Schweizer Architekt: „Kirchbau als Mittel gegen Konsum-Gesellschaft“
Vatican News: Herzlichen Glückwunsch für diesen Preis. Welche Bedeutung hat für Sie als Architekten dieser Preis?
Botta: Das bedeutet, dass die Architektur auch eine theologische Kraft in sich trägt. Die Architektur spricht vom Geist. Ich bin sehr gerührt, dass ich diesen Preis erhalten habe, denn damit wird die Architektur nicht nur auf eine technische Ebene reduziert. Die Architektur ist eine Sprache. Sie ist der Ausdruck ihrer Zeit, deshalb ist es auch richtig, dass die zeitgenössische Architektur auch die Probleme der Gegenwart mitberücksichtigt. Sie muss auch die großen Gegensätze der Kultur und Gesellschaft der Gegenwart ansprechen.

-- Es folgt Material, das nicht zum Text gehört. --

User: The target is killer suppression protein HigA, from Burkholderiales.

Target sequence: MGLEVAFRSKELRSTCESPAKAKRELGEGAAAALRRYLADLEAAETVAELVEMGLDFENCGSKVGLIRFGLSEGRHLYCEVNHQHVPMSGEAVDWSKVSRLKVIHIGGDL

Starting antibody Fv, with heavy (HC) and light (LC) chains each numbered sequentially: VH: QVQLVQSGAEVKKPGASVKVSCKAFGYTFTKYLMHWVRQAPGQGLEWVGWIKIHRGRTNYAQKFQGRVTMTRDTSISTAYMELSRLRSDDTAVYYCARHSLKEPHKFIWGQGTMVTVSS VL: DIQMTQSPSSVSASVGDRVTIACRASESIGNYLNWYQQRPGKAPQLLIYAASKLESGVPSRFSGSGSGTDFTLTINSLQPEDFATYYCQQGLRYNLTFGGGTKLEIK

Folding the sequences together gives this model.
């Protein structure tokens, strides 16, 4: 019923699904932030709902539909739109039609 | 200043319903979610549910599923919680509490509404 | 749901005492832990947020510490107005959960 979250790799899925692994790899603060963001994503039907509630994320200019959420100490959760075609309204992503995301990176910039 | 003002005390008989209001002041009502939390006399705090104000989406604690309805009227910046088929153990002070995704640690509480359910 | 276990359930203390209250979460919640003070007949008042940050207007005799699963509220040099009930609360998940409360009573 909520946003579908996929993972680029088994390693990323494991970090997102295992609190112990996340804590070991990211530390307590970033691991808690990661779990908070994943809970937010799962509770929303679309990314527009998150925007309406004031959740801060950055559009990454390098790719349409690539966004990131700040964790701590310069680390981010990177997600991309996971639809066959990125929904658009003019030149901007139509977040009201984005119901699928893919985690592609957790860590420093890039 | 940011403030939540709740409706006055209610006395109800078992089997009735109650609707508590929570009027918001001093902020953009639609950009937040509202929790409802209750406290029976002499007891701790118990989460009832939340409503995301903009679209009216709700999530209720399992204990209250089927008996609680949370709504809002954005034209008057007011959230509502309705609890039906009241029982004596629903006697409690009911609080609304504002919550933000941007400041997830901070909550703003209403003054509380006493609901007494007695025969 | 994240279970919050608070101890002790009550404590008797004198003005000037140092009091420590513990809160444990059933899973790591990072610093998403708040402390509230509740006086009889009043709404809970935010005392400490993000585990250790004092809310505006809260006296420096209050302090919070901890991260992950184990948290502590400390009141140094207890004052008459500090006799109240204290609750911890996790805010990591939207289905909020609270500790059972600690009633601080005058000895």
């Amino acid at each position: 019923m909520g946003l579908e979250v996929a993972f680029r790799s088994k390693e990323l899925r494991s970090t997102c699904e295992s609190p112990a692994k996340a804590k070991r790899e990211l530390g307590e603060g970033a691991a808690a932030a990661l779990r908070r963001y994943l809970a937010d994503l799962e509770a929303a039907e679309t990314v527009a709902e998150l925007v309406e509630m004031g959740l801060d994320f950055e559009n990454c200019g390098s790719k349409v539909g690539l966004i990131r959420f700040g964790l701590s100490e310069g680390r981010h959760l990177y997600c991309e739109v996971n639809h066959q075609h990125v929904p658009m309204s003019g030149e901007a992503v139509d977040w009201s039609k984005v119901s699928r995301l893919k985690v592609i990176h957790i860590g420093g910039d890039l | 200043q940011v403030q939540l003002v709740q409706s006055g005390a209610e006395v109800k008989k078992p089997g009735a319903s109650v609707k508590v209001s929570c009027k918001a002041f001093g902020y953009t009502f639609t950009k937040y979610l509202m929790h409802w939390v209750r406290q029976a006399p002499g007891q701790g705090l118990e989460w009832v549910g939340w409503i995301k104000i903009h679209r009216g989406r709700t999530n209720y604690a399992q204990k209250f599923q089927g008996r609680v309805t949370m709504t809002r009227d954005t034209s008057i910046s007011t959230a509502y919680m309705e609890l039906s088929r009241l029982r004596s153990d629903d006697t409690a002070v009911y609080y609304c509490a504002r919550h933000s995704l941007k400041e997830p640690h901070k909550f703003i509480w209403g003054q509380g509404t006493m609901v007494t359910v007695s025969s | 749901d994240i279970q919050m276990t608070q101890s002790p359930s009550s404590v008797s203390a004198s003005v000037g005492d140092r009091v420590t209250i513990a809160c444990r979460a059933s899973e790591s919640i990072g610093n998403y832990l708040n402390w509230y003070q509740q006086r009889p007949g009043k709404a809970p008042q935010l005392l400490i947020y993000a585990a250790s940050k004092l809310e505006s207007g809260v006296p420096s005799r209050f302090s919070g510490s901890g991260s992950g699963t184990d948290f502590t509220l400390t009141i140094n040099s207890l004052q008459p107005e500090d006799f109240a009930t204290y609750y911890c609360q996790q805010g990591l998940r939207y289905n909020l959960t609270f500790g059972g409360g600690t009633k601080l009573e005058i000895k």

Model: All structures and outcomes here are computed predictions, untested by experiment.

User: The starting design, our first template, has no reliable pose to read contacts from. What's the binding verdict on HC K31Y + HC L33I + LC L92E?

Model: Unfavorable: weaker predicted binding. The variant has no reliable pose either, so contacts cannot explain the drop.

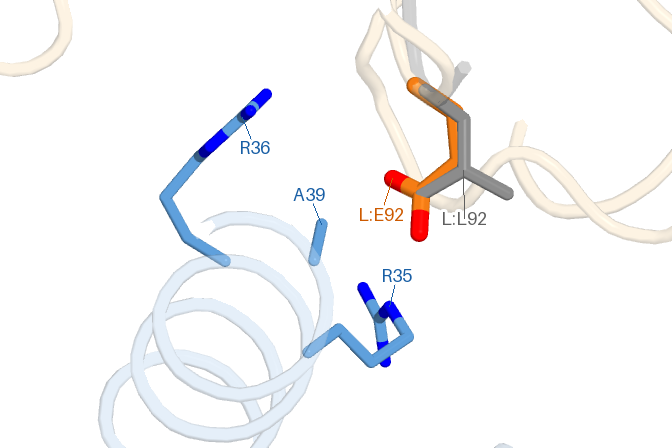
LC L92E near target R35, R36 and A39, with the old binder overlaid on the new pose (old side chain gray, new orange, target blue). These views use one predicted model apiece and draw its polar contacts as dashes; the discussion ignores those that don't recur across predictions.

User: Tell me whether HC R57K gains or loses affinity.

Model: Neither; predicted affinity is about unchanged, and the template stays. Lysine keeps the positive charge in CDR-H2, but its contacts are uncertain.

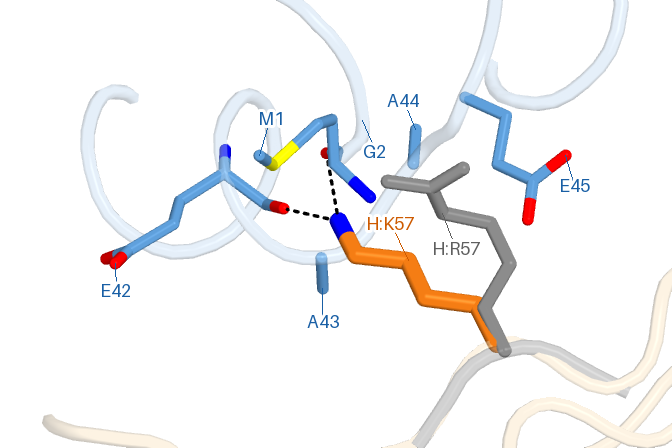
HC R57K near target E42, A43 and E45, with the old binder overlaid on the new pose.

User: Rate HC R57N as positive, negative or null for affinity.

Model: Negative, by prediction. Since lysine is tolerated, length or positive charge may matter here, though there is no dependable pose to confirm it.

Vatican News: Welchen Stellenwert messen Sie dem Theologen und Kirchenmann Joseph Ratzinger zu? Was kann er der Architektur mitgeben?

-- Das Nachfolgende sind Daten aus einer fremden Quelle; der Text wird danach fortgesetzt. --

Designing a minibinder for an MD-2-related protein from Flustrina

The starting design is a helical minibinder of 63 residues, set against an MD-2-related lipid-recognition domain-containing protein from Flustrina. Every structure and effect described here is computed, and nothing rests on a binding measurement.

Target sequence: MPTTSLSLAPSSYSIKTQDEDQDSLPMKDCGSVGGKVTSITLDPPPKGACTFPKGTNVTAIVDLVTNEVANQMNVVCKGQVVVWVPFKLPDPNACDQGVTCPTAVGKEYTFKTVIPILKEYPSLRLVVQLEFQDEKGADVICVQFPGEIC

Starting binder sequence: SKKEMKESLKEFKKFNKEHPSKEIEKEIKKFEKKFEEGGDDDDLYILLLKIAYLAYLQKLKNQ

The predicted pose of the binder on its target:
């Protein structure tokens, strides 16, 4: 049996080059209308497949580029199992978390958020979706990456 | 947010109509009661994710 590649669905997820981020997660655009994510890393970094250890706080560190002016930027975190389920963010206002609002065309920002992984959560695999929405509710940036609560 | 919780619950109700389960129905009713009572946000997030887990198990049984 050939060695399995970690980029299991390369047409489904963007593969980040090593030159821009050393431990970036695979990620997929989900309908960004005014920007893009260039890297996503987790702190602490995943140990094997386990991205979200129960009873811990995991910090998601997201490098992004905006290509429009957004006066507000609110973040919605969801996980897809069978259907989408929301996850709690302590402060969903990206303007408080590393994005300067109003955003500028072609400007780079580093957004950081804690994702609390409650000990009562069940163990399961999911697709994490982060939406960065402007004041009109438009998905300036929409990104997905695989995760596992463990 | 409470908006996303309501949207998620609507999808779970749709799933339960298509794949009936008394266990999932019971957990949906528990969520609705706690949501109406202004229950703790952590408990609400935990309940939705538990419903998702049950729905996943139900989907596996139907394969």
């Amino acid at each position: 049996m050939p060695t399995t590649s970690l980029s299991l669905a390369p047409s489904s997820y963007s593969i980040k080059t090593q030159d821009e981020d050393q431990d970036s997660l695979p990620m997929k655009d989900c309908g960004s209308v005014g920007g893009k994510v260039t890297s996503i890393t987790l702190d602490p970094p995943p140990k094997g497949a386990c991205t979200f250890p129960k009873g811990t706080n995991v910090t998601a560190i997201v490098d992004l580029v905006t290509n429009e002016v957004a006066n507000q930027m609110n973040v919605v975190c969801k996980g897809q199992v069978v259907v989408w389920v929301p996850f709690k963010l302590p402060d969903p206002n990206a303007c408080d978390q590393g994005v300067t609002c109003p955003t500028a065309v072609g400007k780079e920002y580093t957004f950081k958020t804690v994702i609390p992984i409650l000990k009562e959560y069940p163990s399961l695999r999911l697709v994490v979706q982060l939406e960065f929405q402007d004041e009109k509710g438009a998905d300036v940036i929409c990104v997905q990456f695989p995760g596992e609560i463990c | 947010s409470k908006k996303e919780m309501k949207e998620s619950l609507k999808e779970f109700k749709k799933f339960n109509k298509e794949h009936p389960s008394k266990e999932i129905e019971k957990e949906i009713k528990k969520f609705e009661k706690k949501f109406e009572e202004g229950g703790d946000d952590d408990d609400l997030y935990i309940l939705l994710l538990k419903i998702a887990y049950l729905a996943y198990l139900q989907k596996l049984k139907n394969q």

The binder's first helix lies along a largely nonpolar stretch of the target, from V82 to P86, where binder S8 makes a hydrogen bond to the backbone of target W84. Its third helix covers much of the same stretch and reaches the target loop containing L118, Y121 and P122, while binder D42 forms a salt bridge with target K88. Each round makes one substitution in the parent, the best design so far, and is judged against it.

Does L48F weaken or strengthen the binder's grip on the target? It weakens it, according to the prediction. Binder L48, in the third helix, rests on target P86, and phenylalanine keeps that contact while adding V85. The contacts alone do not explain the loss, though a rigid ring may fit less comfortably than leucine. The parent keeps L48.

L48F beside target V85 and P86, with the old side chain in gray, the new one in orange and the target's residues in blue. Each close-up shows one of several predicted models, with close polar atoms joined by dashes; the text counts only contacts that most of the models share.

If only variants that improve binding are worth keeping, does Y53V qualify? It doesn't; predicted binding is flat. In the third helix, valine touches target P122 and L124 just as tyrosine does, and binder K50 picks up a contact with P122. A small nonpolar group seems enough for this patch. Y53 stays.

Botta: Die Verbindung dieses Preises mit dem Namen ,Joseph Ratzinger´ finde ich persönlich sehr schön, denn meine kulturelle und künstlerische Bildung ist stark mit Namen wie Romano Guardini und Rudolf Schwarz verbunden. Sie haben eine zeitgenössische Sprache legitimiert innerhalb von religiösen Räumen. Die Kirchen von Rudolf Schwarz und von Romano Guardini sind Ausdrucksformen der Moderne, die heute noch sehr aktuell ist. Nach der künstlerischen Avantgarde wie Duchamps oder Picasso, die unseren ästhetischen und ethischen Sinn verändert haben, haben Guardini als Theologe und Schwarz als Architekten den Gotteshäusern eine Legitimation verliehen.
Vatican News: Welche Verbindung sehen Sie denn im heutigen Sinne für die Verbindung zwischen Ästhetik und dem Wort, also der Grundlage der Theologie?
Botta: Die Architektur spricht durch Räume und Räumlichkeit. Das bedeutet anders ausgedrückt, sie spricht durch Licht und durch die physische Bezugnahme. Die Architektur hat aber auch mit Erinnerung zu tun. Gerade Kirchen tragen in sich, wie beispielsweise auch die Räumlichkeiten wie die Sala Clementina, in der die Preisverleihung stattfand, das Zeugnis der westlichen-christlichen Tradition. Das ist eine zweitausendjährige Geschichte und ein Erbe, das man nicht verdrängen und vergessen kann. Es ist auch schwierig, sich der Anziehungskraft eines ,Ortes der Erinnerung´, wie es eben Kirchen auch sind, zu entziehen.
Deshalb glaube ich, es ist heute mehr denn je für einen Architekten wichtig, über den ,Ort der Erinnerung´ als jenes Gebiet nachzudenken, um die Gegensätze, Paradoxien und Ambiguitäten und auch die Verrücktheiten hervorzuheben. Die Kultur der Moderne hat zwar viele positive Früchte hervorgebracht, gerade wenn wir an die Errungenschaften der Wissenschaft wie Medizin und Biologie denken, doch bei der Organisation der Lebensräume gab es große Versäumnisse. Da wird obsoleten Modellen nachgeeifert, die sich zu stark baulichen Spekulationen zum Opfer fallen. Deshalb sind meiner Meinung nach die Kirchen, als Orte der Freiheit für Besinnung und Einkehr, ein Gegenmittel gegen die Konsum-Gesellschaft.
Das Gespräch führte Mario Galgano.
Der aus dem Südschweizer Kanton Tessin stammende Architekt Botta (75) wurde für die theologische Dimension seiner Ästhetik geehrt, wie der vatikanische Beauftragte für Kultur, Kardinal Gianfranco Ravasi hervorhob. Botta habe rund 20 Sakralbauten entworfen, darunter auch die Cymbalista-Synagoge in Tel Aviv und eine Moschee in China. In seiner Architektur erweise sich Religiosität als „Stachel im Fleisch“ einer säkularen Kultur, so der Kardinal.
Zu den bekanntesten Sakralbauten Bottas gehört die Kirche „Johannes der Täufer“ in Mogno im Tessin. Im Februar 2013 wurde Botta von Papst Benedikt XVI. in die Päpstliche Akademie der schönen Künste berufen. Nach Ravasis Worten kamen das Stiftungskomitee und Benedikt XVI. unabhängig voneinander auf die Idee, Botta für den Ratzinger-Preis zu nominieren.